Select ionic liquids (ILs) demonstrate inherently large cellulose dissolution capacities making them highly touted solvents for biomass processing.   Through an ionic liquid based dissolution and precipitation process cellulose crystallinity is largely reduced consequently enhancing subsequent chemical and biochemical reaction processes.  Conventional antisolvents for biomass precipitation from ILs include polar protic liquids (i.e.
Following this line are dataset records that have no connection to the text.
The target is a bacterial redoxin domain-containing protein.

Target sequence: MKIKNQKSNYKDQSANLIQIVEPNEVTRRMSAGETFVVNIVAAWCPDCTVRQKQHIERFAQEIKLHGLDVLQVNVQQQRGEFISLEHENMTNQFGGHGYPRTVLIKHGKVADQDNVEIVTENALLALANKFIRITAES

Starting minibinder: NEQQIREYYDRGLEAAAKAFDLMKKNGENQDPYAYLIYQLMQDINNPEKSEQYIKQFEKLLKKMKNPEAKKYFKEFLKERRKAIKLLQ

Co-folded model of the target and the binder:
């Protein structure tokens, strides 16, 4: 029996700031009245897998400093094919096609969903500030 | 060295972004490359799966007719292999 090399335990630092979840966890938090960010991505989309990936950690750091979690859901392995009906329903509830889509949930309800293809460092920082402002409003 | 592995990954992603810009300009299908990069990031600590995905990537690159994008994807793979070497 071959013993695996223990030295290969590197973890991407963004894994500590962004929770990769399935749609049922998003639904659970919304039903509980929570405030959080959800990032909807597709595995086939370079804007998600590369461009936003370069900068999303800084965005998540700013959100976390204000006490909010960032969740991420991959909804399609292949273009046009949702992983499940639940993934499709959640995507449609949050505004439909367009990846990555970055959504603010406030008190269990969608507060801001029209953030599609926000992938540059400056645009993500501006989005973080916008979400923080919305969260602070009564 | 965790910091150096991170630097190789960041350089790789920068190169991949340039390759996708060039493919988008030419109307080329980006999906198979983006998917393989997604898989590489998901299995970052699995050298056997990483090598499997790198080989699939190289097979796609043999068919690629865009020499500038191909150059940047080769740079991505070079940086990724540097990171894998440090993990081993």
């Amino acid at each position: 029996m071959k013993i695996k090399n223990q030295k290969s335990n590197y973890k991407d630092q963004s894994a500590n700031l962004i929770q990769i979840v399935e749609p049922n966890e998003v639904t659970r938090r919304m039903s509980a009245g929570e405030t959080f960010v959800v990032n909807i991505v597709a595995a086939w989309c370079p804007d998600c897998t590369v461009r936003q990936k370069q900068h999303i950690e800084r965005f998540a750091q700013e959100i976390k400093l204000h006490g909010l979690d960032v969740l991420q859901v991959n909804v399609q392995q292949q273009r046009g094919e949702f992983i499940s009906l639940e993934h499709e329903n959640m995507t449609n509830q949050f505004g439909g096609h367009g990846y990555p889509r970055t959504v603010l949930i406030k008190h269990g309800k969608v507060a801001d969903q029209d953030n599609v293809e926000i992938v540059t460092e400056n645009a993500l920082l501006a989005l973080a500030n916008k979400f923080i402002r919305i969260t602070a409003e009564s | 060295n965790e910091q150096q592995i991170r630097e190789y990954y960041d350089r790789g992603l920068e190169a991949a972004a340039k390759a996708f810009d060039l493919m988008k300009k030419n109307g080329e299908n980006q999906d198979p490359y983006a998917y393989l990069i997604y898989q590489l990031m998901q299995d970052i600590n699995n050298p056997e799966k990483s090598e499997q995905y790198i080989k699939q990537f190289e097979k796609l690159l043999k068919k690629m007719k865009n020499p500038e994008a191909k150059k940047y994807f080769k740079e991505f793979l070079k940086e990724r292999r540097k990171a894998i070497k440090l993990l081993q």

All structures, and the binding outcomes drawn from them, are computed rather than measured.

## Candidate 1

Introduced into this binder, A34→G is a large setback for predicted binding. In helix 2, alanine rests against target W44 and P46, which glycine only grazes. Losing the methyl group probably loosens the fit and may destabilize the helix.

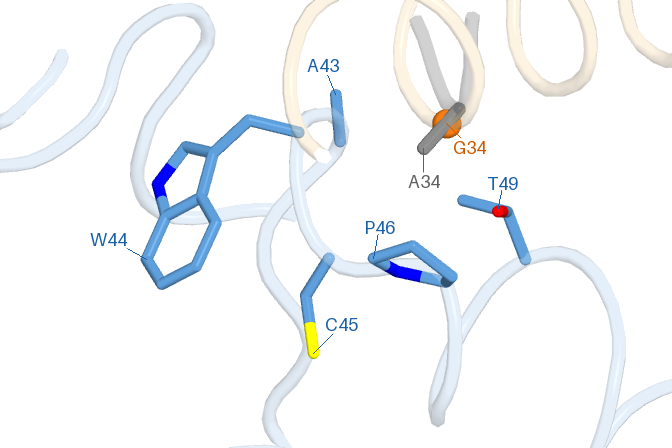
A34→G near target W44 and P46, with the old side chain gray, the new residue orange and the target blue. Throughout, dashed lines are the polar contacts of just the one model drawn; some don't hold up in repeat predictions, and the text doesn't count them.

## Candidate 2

H2O, EtOH, etc.) which are highly effective at disrupting IL-cellulose interactions.  Recently we have found that these liquid antisolvents are so effective that as little as 1 mass% residual water on an IL can reduce its cellulose capacity by as much as 55%.  Therefore, ILs must be highly purified from liquid antisolvents prior to recycle.  Preliminary analyses indicate that quantitative separation of an IL from a liquid antisolvent is highly energy intensive and could potentially impede large scale viability.   Therefore, as an alternative to conventional liquid antisolvent processes we have developed a novel gas antisolvent method which precipitates cellulosic biomass from IL/cosolvent mixtures by compressed carbon dioxide at low to moderate pressures (i.e. 23 to 66 bar).  The gas antisolvent separation process is especially unique as it is non-reactive and completely reversible.  By simple depressurization of CO2 to just a few bar pressure below the separation point, ionic liquid solvation power for cellulose is completely regenerated.  This presentation will highlight the solid-liquid phase equilibrium effects of both conventional and novel separation processes.  Additionally, the advantages of polar aprotic cosolvents will be highlighted as they apply to cellulose dissolution in IL/solvent mixtures and the gas antisolvent process.  Spectroscopic techniques will identify key trends within the separation data.  Finally an energy analysis will be presented to demonstrate the advantages of this novel CO2 ­based precipitation process relative to liquid antisolvent separations.